**Task requirements**
What is needed is an exact copy of the entries below, with the pictures left out.

**Supplied material**

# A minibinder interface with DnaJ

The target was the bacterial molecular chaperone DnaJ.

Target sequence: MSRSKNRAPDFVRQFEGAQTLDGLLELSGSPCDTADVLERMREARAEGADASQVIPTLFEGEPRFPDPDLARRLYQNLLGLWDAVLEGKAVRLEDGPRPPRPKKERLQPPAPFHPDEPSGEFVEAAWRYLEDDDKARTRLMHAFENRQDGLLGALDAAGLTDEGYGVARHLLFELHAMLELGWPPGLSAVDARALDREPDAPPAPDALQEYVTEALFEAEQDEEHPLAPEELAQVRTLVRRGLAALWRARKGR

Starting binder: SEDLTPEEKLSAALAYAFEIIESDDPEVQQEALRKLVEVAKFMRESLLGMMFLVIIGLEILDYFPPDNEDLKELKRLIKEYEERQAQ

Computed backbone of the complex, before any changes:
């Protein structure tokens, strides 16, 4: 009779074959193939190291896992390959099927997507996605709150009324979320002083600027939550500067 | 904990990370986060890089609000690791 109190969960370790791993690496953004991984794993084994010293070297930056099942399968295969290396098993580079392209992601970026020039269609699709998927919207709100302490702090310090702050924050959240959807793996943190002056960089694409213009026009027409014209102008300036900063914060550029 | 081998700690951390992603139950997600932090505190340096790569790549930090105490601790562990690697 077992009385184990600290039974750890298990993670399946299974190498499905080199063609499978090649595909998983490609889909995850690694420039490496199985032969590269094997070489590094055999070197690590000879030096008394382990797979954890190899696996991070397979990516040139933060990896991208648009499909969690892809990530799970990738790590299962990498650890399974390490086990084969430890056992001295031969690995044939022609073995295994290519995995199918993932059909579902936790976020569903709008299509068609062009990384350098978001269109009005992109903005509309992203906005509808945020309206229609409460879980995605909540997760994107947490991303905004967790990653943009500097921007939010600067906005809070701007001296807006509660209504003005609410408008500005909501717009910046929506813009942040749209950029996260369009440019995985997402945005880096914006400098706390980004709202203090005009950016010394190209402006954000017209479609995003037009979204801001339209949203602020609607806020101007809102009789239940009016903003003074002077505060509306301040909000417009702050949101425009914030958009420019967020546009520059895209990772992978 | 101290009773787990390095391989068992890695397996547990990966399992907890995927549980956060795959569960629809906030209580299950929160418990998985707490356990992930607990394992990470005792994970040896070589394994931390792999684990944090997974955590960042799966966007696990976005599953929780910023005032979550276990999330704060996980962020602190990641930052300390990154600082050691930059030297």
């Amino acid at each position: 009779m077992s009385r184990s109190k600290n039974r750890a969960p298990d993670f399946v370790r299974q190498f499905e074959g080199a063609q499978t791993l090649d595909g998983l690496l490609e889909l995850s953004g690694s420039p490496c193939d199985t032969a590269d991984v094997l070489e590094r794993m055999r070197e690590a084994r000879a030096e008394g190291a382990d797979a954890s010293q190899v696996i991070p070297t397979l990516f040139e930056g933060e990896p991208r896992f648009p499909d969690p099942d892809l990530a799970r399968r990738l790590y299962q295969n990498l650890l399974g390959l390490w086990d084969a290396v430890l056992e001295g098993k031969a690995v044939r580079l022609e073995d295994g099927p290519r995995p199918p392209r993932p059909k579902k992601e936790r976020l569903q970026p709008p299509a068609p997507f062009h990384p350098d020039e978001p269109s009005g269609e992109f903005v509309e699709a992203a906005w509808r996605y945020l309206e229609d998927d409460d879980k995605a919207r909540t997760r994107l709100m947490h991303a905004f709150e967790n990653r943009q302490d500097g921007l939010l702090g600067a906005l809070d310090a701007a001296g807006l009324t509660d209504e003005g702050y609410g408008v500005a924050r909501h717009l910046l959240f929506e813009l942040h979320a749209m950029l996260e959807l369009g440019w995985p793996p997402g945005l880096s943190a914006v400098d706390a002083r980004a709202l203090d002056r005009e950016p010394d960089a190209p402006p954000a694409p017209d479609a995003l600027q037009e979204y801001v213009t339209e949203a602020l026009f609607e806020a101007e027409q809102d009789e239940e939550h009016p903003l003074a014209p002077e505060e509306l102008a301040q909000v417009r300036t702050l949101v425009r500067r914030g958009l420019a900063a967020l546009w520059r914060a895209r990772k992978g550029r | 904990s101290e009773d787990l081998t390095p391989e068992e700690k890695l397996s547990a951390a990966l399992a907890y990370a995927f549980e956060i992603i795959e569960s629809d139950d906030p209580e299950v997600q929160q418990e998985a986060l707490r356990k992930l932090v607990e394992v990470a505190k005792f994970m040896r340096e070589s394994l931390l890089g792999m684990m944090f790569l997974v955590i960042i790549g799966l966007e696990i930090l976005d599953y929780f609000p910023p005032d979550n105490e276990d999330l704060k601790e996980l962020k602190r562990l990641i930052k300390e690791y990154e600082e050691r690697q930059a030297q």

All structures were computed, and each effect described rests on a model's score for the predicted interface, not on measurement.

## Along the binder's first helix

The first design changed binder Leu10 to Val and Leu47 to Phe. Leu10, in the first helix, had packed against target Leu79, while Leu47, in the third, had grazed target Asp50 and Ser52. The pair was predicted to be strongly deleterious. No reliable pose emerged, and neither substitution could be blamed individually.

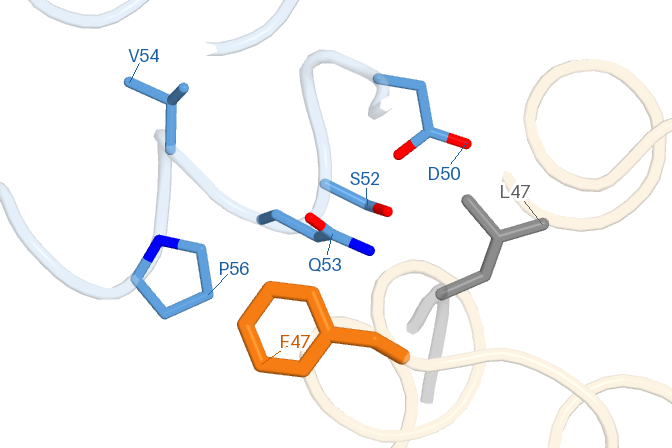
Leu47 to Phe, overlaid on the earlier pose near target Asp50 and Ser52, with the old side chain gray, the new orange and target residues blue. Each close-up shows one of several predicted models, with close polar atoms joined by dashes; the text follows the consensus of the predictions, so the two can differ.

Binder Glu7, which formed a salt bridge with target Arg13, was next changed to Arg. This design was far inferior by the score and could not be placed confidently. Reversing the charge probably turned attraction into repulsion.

**Task solution**
# A minibinder interface with DnaJ

The target was the bacterial molecular chaperone DnaJ.

Target sequence: MSRSKNRAPDFVRQFEGAQTLDGLLELSGSPCDTADVLERMREARAEGADASQVIPTLFEGEPRFPDPDLARRLYQNLLGLWDAVLEGKAVRLEDGPRPPRPKKERLQPPAPFHPDEPSGEFVEAAWRYLEDDDKARTRLMHAFENRQDGLLGALDAAGLTDEGYGVARHLLFELHAMLELGWPPGLSAVDARALDREPDAPPAPDALQEYVTEALFEAEQDEEHPLAPEELAQVRTLVRRGLAALWRARKGR

Starting binder: SEDLTPEEKLSAALAYAFEIIESDDPEVQQEALRKLVEVAKFMRESLLGMMFLVIIGLEILDYFPPDNEDLKELKRLIKEYEERQAQ

Computed backbone of the complex, before any changes:
């Protein structure tokens, strides 16, 4: 009779074959193939190291896992390959099927997507996605709150009324979320002083600027939550500067 | 904990990370986060890089609000690791 109190969960370790791993690496953004991984794993084994010293070297930056099942399968295969290396098993580079392209992601970026020039269609699709998927919207709100302490702090310090702050924050959240959807793996943190002056960089694409213009026009027409014209102008300036900063914060550029 | 081998700690951390992603139950997600932090505190340096790569790549930090105490601790562990690697 077992009385184990600290039974750890298990993670399946299974190498499905080199063609499978090649595909998983490609889909995850690694420039490496199985032969590269094997070489590094055999070197690590000879030096008394382990797979954890190899696996991070397979990516040139933060990896991208648009499909969690892809990530799970990738790590299962990498650890399974390490086990084969430890056992001295031969690995044939022609073995295994290519995995199918993932059909579902936790976020569903709008299509068609062009990384350098978001269109009005992109903005509309992203906005509808945020309206229609409460879980995605909540997760994107947490991303905004967790990653943009500097921007939010600067906005809070701007001296807006509660209504003005609410408008500005909501717009910046929506813009942040749209950029996260369009440019995985997402945005880096914006400098706390980004709202203090005009950016010394190209402006954000017209479609995003037009979204801001339209949203602020609607806020101007809102009789239940009016903003003074002077505060509306301040909000417009702050949101425009914030958009420019967020546009520059895209990772992978 | 101290009773787990390095391989068992890695397996547990990966399992907890995927549980956060795959569960629809906030209580299950929160418990998985707490356990992930607990394992990470005792994970040896070589394994931390792999684990944090997974955590960042799966966007696990976005599953929780910023005032979550276990999330704060996980962020602190990641930052300390990154600082050691930059030297």
């Amino acid at each position: 009779m077992s009385r184990s109190k600290n039974r750890a969960p298990d993670f399946v370790r299974q190498f499905e074959g080199a063609q499978t791993l090649d595909g998983l690496l490609e889909l995850s953004g690694s420039p490496c193939d199985t032969a590269d991984v094997l070489e590094r794993m055999r070197e690590a084994r000879a030096e008394g190291a382990d797979a954890s010293q190899v696996i991070p070297t397979l990516f040139e930056g933060e990896p991208r896992f648009p499909d969690p099942d892809l990530a799970r399968r990738l790590y299962q295969n990498l650890l399974g390959l390490w086990d084969a290396v430890l056992e001295g098993k031969a690995v044939r580079l022609e073995d295994g099927p290519r995995p199918p392209r993932p059909k579902k992601e936790r976020l569903q970026p709008p299509a068609p997507f062009h990384p350098d020039e978001p269109s009005g269609e992109f903005v509309e699709a992203a906005w509808r996605y945020l309206e229609d998927d409460d879980k995605a919207r909540t997760r994107l709100m947490h991303a905004f709150e967790n990653r943009q302490d500097g921007l939010l702090g600067a906005l809070d310090a701007a001296g807006l009324t509660d209504e003005g702050y609410g408008v500005a924050r909501h717009l910046l959240f929506e813009l942040h979320a749209m950029l996260e959807l369009g440019w995985p793996p997402g945005l880096s943190a914006v400098d706390a002083r980004a709202l203090d002056r005009e950016p010394d960089a190209p402006p954000a694409p017209d479609a995003l600027q037009e979204y801001v213009t339209e949203a602020l026009f609607e806020a101007e027409q809102d009789e239940e939550h009016p903003l003074a014209p002077e505060e509306l102008a301040q909000v417009r300036t702050l949101v425009r500067r914030g958009l420019a900063a967020l546009w520059r914060a895209r990772k992978g550029r | 904990s101290e009773d787990l081998t390095p391989e068992e700690k890695l397996s547990a951390a990966l399992a907890y990370a995927f549980e956060i992603i795959e569960s629809d139950d906030p209580e299950v997600q929160q418990e998985a986060l707490r356990k992930l932090v607990e394992v990470a505190k005792f994970m040896r340096e070589s394994l931390l890089g792999m684990m944090f790569l997974v955590i960042i790549g799966l966007e696990i930090l976005d599953y929780f609000p910023p005032d979550n105490e276990d999330l704060k601790e996980l962020k602190r562990l990641i930052k300390e690791y990154e600082e050691r690697q930059a030297q």

All structures were computed, and each effect described rests on a model's score for the predicted interface, not on measurement.

## Along the binder's first helix

The first design changed binder Leu10 to Val and Leu47 to Phe. Leu10, in the first helix, had packed against target Leu79, while Leu47, in the third, had grazed target Asp50 and Ser52. The pair was predicted to be strongly deleterious. No reliable pose emerged, and neither substitution could be blamed individually.

Leu47 to Phe, overlaid on the earlier pose near target Asp50 and Ser52, with the old side chain gray, the new orange and target residues blue. Each close-up shows one of several predicted models, with close polar atoms joined by dashes; the text follows the consensus of the predictions, so the two can differ.

Binder Glu7, which formed a salt bridge with target Arg13, was next changed to Arg. This design was far inferior by the score and could not be placed confidently. Reversing the charge probably turned attraction into repulsion.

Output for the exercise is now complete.